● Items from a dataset
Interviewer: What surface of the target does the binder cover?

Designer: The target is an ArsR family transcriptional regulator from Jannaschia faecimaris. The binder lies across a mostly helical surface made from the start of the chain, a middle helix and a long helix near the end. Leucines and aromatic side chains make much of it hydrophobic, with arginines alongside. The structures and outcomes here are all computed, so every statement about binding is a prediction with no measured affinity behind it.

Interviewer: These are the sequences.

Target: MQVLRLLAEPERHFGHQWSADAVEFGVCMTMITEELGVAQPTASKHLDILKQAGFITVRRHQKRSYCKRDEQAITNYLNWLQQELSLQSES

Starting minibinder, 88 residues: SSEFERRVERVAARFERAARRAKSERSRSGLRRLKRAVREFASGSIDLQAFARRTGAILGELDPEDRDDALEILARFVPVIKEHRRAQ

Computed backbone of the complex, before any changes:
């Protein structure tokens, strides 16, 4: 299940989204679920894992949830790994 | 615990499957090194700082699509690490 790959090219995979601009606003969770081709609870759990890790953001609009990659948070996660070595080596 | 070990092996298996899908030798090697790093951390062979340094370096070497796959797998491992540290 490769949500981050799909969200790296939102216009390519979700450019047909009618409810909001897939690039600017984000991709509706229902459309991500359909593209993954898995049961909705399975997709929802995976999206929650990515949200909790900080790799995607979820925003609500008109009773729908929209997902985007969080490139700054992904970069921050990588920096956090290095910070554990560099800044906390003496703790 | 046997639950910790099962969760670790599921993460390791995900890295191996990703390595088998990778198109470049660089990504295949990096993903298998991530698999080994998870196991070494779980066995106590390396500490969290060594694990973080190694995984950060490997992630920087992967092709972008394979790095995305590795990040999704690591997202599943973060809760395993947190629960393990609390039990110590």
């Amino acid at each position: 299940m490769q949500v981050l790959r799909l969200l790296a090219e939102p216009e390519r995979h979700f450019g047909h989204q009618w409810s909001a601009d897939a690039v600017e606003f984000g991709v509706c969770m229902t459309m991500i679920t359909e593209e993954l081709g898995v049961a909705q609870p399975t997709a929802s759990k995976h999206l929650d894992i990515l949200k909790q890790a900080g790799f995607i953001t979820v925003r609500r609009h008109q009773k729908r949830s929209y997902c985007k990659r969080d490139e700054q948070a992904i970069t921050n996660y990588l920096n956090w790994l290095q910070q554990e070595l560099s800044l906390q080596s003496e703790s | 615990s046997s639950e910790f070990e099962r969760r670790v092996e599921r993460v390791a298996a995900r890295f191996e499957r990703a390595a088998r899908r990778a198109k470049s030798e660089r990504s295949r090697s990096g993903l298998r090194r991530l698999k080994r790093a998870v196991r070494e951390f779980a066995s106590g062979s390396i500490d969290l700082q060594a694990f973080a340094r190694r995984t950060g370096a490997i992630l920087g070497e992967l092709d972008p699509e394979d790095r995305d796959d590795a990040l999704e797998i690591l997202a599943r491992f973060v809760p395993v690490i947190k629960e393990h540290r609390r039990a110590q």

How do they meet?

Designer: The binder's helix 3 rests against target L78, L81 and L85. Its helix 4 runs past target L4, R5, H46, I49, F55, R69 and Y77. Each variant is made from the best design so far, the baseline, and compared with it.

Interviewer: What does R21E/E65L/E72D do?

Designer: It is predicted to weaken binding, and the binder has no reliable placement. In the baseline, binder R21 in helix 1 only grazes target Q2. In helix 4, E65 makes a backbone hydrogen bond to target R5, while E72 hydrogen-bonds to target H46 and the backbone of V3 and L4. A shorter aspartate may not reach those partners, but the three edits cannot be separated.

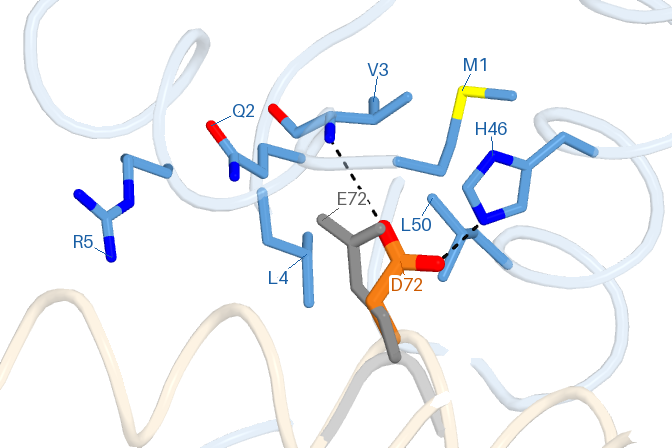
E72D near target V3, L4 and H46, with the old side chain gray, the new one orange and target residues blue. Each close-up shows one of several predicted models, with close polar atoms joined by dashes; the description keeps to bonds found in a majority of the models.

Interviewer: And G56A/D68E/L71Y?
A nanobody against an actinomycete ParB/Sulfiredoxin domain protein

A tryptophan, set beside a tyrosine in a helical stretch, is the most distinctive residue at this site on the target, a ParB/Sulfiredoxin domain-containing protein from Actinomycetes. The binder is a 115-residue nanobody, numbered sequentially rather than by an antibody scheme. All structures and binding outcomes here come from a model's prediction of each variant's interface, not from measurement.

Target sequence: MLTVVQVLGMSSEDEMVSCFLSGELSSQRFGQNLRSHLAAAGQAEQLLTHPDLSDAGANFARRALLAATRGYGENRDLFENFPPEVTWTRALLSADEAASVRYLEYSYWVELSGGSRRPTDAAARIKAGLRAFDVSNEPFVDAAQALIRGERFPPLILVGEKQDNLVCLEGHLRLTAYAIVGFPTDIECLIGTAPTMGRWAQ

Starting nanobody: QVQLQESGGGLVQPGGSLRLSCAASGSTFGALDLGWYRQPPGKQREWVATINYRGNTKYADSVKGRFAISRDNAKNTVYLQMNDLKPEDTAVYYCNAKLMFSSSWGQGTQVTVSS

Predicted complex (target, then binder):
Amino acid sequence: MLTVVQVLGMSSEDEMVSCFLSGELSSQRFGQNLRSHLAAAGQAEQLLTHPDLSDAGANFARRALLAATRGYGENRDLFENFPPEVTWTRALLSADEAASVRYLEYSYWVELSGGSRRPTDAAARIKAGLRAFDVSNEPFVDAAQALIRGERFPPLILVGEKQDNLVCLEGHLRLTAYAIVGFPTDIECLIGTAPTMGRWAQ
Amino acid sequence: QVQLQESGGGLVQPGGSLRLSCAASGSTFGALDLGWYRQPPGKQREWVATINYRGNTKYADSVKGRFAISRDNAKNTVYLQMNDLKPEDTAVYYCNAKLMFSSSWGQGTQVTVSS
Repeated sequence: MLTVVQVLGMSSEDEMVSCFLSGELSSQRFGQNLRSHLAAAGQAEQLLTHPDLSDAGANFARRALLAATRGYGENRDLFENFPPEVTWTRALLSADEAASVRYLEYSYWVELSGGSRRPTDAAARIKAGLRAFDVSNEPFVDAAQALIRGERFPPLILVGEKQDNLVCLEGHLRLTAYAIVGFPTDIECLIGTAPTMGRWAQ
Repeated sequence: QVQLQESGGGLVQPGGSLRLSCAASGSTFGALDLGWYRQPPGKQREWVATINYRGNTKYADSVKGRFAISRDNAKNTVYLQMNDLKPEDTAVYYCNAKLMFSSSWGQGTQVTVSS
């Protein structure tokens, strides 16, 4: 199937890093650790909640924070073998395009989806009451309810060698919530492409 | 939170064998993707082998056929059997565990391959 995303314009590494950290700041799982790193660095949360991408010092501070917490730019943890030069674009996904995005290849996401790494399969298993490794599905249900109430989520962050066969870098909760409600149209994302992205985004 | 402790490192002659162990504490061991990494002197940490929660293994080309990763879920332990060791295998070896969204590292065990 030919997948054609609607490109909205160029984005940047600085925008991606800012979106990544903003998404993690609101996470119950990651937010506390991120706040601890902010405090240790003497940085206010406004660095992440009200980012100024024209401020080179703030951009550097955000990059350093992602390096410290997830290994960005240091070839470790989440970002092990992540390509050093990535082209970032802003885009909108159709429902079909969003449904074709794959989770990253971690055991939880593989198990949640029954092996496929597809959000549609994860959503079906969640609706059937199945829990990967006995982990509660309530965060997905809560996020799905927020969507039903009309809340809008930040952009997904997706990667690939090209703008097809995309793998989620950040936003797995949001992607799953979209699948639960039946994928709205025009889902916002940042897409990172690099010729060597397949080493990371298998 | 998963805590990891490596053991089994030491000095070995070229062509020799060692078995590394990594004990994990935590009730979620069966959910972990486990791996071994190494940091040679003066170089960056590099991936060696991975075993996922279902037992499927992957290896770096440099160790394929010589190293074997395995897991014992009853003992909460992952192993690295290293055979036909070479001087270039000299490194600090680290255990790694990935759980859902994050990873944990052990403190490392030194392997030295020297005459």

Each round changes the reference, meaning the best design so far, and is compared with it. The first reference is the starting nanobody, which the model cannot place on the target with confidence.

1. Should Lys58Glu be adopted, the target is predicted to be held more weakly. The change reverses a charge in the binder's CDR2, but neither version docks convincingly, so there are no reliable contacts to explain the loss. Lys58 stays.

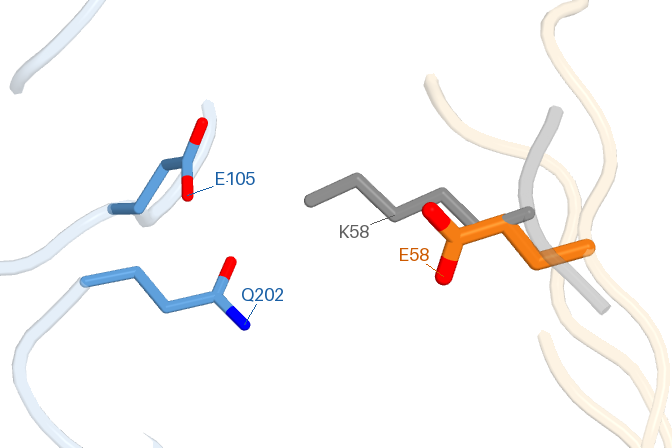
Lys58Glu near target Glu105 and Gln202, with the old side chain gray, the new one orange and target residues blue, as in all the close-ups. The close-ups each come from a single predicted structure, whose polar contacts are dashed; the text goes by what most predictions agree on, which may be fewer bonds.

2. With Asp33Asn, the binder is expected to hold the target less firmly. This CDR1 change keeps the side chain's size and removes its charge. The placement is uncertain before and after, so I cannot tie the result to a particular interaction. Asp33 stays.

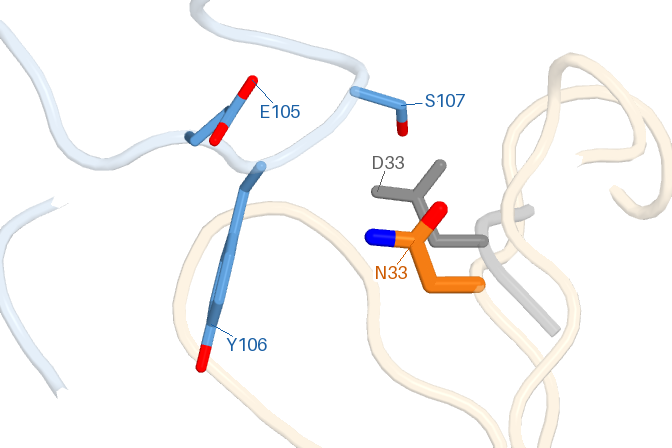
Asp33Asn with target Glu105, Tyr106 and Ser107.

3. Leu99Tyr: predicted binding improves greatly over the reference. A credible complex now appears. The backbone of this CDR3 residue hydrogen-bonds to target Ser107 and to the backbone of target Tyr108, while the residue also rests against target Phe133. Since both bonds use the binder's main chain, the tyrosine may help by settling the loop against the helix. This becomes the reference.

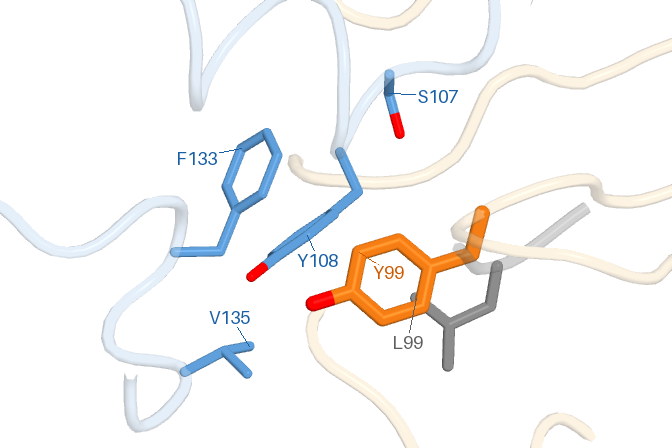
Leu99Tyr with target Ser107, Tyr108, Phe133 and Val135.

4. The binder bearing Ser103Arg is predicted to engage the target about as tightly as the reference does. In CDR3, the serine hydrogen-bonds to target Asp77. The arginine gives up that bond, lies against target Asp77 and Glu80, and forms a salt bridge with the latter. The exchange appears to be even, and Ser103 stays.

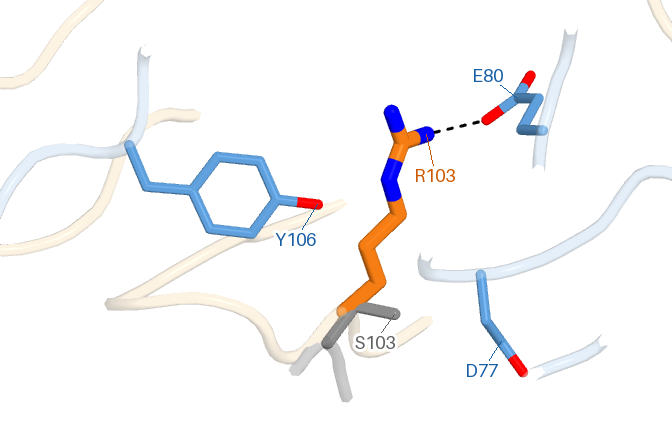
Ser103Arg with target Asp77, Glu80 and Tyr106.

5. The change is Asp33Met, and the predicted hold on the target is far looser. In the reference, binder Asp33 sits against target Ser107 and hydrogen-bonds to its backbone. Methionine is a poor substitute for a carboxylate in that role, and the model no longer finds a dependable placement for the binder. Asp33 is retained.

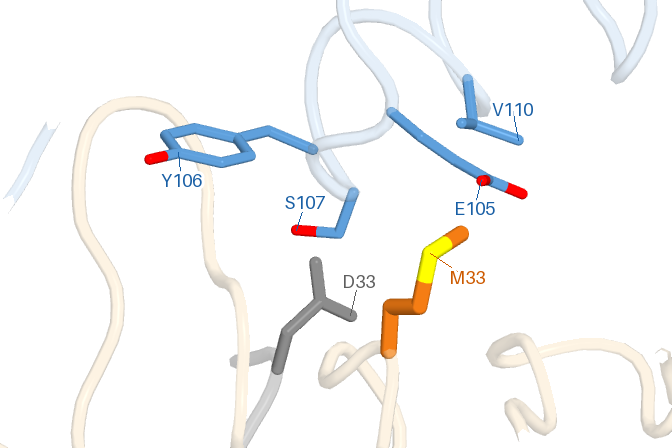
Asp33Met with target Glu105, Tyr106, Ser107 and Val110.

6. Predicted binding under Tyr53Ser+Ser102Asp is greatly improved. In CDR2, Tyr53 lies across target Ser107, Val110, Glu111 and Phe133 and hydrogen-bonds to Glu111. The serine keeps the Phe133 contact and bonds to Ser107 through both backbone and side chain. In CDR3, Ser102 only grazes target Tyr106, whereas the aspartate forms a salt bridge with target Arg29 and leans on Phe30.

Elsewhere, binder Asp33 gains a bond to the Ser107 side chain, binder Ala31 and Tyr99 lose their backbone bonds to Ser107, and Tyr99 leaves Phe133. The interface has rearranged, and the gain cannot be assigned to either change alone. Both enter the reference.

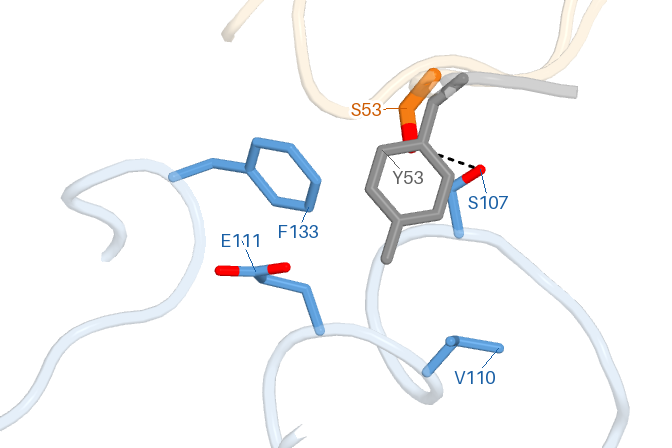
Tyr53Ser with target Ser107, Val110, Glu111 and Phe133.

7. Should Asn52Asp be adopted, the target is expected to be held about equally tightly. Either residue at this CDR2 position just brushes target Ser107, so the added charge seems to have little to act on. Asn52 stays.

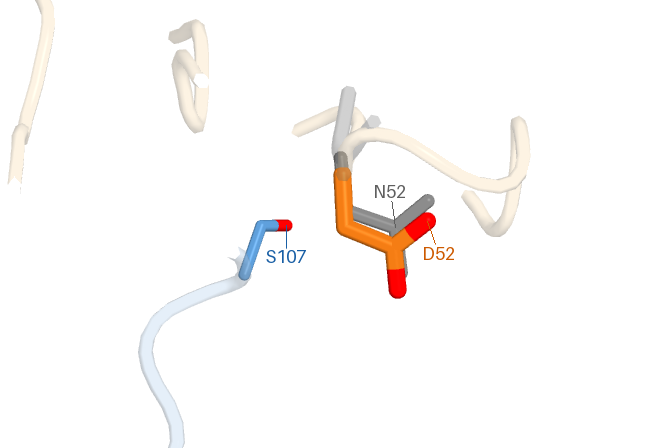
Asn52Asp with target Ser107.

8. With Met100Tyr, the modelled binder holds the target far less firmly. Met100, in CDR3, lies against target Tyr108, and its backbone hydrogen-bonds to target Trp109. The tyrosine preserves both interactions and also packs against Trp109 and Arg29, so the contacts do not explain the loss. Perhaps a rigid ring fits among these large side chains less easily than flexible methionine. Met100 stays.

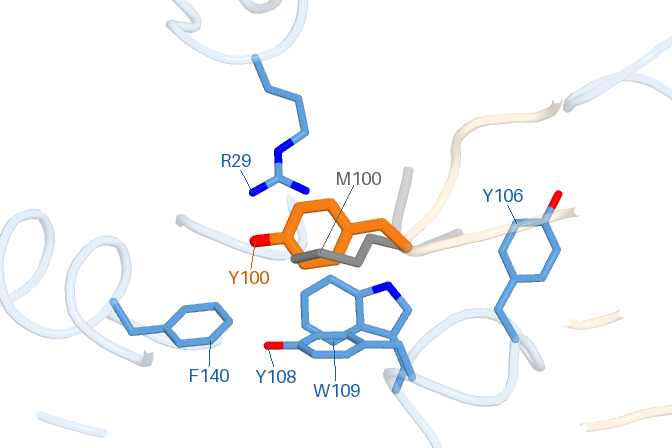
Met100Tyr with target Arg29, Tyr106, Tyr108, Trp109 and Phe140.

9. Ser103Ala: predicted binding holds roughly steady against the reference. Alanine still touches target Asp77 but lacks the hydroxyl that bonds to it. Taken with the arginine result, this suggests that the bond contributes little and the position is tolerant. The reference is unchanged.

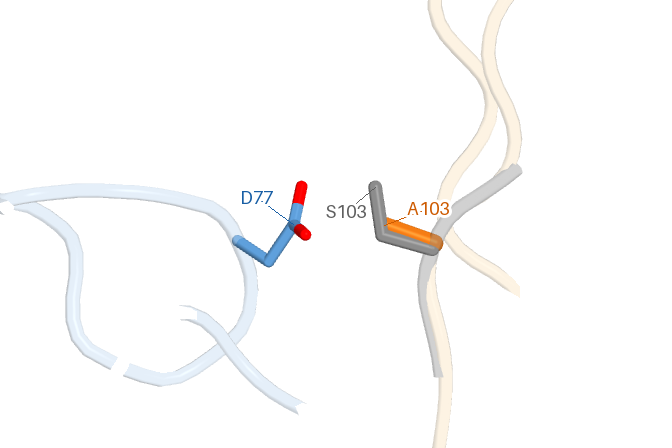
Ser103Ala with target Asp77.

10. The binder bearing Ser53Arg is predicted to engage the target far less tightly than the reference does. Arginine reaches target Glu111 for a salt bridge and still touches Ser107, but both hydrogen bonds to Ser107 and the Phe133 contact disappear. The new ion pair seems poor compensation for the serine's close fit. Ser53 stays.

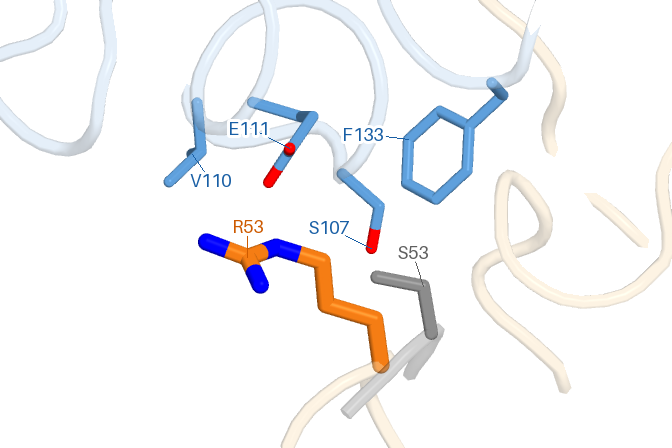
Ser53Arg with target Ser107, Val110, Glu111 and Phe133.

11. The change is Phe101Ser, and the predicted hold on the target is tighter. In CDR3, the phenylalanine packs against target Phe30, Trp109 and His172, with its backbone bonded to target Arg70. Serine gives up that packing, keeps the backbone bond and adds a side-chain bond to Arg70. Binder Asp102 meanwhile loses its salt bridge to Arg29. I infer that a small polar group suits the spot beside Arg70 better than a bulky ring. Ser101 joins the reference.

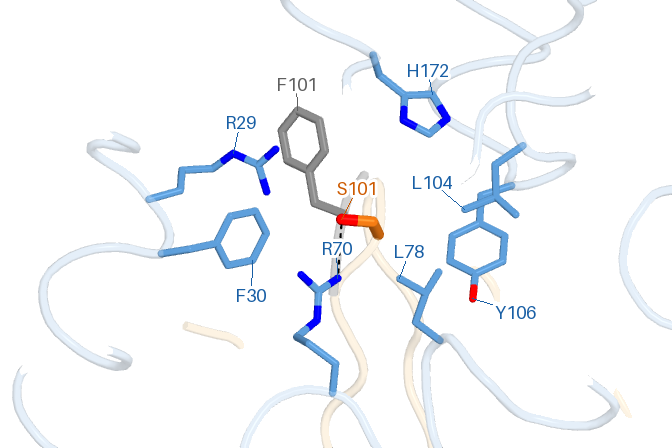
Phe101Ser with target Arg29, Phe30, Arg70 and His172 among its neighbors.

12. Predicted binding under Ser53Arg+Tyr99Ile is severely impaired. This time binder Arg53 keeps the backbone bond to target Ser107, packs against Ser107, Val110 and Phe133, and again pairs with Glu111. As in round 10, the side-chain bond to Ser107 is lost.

● WHAT IS REQUIRED
In the data above, which lines lie between the line with "Interviewer: These are the sequences." and the line with "Computed backbone of", inclusive? Print those lines exactly and nothing else.

● WRITTEN SOLUTION
Interviewer: These are the sequences.

Target: MQVLRLLAEPERHFGHQWSADAVEFGVCMTMITEELGVAQPTASKHLDILKQAGFITVRRHQKRSYCKRDEQAITNYLNWLQQELSLQSES

Starting minibinder, 88 residues: SSEFERRVERVAARFERAARRAKSERSRSGLRRLKRAVREFASGSIDLQAFARRTGAILGELDPEDRDDALEILARFVPVIKEHRRAQ

Computed backbone of the complex, before any changes:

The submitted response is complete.